When I saw more than 50 hungry cats/kittens scattered across a wooded area and field with intact males, kittens, and starving pregnant females hiding behind trees and tall grass, a new passion was created … the desire to improve the lives of feral cats.
The real challenge began as I had no idea just how to do this, but the vision in my head of these cats needing assistance was the driving force that gave me the courage to start a new chapter in my life. I promised them their lives were going to change for the better starting that day.
Times were different 19 years ago. TNR was not the movement that it is today, so most of my feral education came from scarce internet articles and observing and interacting with feral cats in person. My daily caretaker duties began with this large colony and that meant feeding/watering, sheltering and figuring out how to get them trapped for spay/neuter purposes.
I began having yard sales and the pocketed money went into an account for their surgeries. At first, finding a veterinarian was no easy task since many were not equipped to handle these specific cats for fear of liability. When I found a low-cost clinic in Battle Creek that was knowledgeable and had the expertise to fix feral cats, I was then able to accelerate the spay/neuter surgeries.
Since I did not own any live traps, I heard our city had a loaner one so I went to check it out. When the official placed the trap on the desk, rust flakes by the dozen fell off the trap, so I kindly declined and purchased some traps myself.
The night before my first trapping experience, I think I slept perhaps 20 minutes. I was excited, yet a bit nervous. With each trapping experience, I gained more confidence and, soon enough, I was on my way to stopping their reproduction.

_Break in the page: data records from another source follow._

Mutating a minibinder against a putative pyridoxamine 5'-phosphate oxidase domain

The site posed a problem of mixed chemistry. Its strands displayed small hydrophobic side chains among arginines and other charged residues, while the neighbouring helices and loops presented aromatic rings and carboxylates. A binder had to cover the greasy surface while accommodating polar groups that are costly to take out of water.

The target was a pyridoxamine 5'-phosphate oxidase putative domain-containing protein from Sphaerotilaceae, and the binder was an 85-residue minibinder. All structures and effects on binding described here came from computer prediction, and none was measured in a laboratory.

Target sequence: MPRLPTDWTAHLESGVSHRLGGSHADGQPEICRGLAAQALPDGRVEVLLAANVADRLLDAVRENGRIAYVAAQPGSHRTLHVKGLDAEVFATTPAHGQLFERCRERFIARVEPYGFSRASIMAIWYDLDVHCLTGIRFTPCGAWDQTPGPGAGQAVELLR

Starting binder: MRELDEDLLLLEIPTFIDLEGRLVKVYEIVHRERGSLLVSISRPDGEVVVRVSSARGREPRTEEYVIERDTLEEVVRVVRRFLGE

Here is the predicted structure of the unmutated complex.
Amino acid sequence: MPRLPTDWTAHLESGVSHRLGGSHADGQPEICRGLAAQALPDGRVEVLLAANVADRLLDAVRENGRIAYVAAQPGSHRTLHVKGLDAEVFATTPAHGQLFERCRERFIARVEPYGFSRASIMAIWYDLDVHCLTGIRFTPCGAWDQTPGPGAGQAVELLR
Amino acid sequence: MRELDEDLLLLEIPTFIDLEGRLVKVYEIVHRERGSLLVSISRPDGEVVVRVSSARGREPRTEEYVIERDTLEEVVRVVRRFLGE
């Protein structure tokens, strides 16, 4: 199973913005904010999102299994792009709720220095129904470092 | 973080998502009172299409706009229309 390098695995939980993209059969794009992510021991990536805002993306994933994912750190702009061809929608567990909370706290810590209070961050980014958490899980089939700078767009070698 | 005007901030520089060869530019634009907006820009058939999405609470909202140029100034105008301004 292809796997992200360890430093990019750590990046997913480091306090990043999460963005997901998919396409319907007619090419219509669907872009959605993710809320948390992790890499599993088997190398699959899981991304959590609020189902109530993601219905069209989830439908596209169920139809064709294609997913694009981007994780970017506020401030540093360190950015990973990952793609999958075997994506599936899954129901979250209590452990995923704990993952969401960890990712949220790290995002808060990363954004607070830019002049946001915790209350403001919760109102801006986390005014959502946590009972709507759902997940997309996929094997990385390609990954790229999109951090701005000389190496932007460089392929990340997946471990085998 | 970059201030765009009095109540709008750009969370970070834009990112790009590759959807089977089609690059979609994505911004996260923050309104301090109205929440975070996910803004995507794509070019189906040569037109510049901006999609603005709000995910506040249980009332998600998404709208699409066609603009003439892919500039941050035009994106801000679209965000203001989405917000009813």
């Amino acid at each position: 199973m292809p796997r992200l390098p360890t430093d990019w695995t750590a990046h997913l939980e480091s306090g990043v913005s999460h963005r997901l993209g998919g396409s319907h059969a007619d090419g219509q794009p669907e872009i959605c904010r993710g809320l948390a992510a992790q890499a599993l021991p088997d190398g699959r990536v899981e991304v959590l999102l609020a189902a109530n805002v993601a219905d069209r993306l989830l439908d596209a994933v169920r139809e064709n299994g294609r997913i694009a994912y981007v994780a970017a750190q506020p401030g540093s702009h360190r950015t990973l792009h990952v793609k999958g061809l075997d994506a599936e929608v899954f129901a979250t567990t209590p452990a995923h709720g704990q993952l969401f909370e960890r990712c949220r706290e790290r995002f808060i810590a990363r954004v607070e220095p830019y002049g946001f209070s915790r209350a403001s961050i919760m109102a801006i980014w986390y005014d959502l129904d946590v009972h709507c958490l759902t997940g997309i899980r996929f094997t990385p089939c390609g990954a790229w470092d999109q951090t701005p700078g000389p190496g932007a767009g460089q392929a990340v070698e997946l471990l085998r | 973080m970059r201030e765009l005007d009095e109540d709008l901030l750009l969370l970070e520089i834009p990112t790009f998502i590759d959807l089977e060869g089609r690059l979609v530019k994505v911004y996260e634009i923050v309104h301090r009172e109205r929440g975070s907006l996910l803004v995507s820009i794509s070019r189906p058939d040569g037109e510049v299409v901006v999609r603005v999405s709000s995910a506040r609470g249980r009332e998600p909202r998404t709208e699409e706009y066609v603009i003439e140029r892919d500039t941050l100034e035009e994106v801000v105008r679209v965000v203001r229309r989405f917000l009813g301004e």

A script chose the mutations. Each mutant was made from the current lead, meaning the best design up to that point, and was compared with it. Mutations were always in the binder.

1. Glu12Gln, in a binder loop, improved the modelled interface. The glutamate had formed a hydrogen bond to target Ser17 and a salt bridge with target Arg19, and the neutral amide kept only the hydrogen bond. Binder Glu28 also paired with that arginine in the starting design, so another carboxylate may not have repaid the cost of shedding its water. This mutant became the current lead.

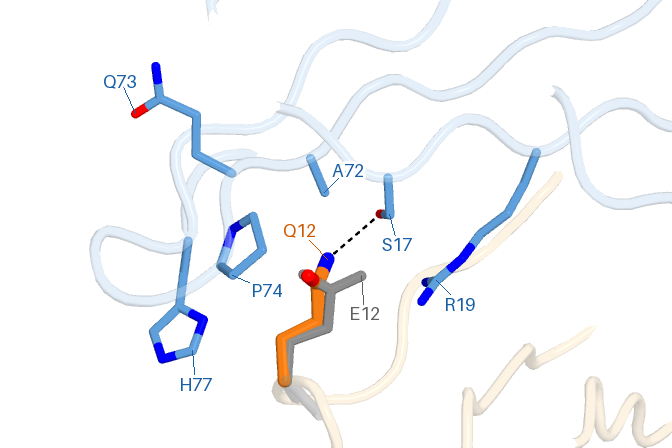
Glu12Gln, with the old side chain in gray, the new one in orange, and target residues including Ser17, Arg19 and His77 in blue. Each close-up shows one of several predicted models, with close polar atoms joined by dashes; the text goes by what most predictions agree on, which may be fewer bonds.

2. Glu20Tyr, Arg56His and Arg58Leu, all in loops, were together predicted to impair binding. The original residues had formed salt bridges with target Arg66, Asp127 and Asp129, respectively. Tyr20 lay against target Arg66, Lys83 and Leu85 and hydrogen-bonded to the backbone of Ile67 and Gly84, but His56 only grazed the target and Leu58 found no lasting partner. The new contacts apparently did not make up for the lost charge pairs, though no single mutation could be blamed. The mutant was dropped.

It was exhilarating to see the lives of the feral cats greatly improve with each and every spay/neuter. These cats were happier, healthier, coexisted more peacefully and their numbers were stabilizing. To see a fixed feral cat do a half-somersault with joy because the caretaker was on the path to the feeding station is a vision I will treasure for the rest of my life. I wonder how many others experienced this bond and feelings of fulfillment. The rewards of what I was witnessing each day were phenomenal.
Trap-Neuter-Return was really not familiar terminology in the United States until the 1990s. As a society, we have come a long way since then, but we still have a great deal of work to do. Millions of feral cats are in need of spay/neuter assistance. These cats are in this predicament through no fault of their own.
I now practice TNR on a regular basis in my community in order to help other felines. TNR is the most humane and effective means of reducing the feral cat population and makes for a kinder, more compassionate community.
Across our nation, we currently have veterinarians and low-cost spay/neuter clinics fixing feral cats on a routine basis. There are now better traps, tools/dividers, sheltering ideas, workshops, and tips on how to help ferals, now known as community cats.
For that person wanting to get involved, but who is slightly apprehensive, please reach out for help by calling clinics or searching for TNR volunteers who you can shadow or use as a reference. E
very community cat who is spayed/neutered is a victory. Nineteen years later, I still oversee my colony due to occasional drop-offs. The numbers have greatly decreased over these years, but the passion is still there. One person can make positive changes in the lives of community cats … will you be that next individual?